WORK TASK -
Set down precisely the lines from the line with "L78Y beside target Val93 and Asp94." through the end of the material, inclusive, and no pictures.
·····
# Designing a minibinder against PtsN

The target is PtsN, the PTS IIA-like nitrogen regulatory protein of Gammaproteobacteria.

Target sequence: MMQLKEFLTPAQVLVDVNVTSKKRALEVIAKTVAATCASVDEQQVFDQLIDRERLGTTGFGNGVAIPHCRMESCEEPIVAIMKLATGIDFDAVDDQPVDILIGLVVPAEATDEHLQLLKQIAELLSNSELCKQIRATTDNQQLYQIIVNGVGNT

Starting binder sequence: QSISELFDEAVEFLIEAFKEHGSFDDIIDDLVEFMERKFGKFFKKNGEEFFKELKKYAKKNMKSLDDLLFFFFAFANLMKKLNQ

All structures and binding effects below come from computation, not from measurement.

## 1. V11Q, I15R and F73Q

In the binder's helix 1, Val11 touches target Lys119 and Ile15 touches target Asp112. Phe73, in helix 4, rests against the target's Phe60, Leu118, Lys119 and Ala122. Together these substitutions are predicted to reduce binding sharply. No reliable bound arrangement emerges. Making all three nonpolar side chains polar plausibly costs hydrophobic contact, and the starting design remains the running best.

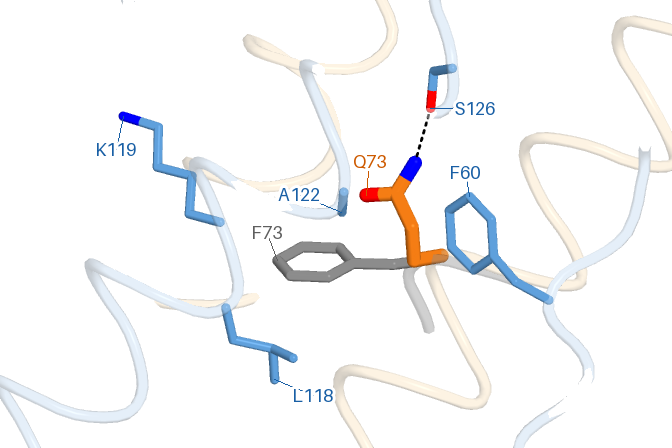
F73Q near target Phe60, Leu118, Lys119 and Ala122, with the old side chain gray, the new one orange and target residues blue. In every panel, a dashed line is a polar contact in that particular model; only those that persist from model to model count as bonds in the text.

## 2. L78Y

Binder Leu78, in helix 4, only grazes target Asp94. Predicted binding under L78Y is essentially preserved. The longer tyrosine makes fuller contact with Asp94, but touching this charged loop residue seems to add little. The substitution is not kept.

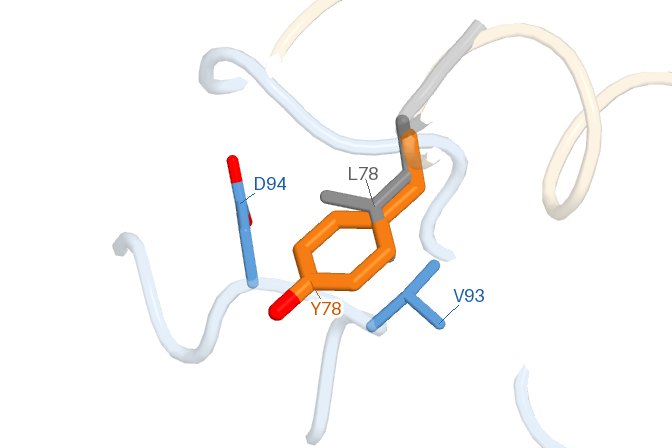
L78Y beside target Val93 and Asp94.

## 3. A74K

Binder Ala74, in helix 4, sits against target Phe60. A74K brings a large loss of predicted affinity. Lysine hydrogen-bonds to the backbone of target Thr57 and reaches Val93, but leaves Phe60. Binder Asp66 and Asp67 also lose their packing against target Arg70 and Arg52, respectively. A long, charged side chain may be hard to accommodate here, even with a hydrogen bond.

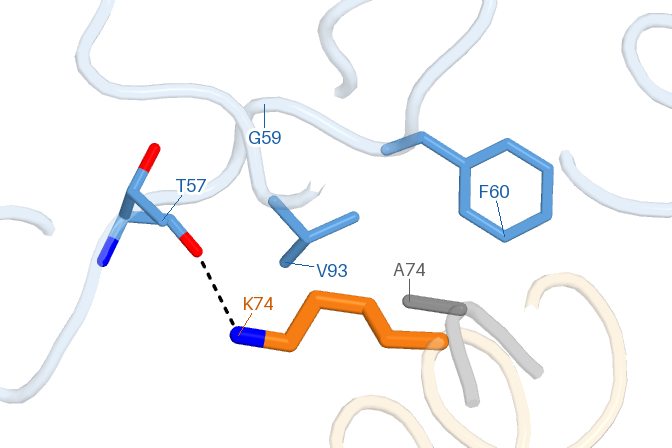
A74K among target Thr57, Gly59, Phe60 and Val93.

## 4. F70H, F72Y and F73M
·····
RESPONSE TO THE TASK -
L78Y beside target Val93 and Asp94.

## 3. A74K

Binder Ala74, in helix 4, sits against target Phe60. A74K brings a large loss of predicted affinity. Lysine hydrogen-bonds to the backbone of target Thr57 and reaches Val93, but leaves Phe60. Binder Asp66 and Asp67 also lose their packing against target Arg70 and Arg52, respectively. A long, charged side chain may be hard to accommodate here, even with a hydrogen bond.

A74K among target Thr57, Gly59, Phe60 and Val93.

## 4. F70H, F72Y and F73M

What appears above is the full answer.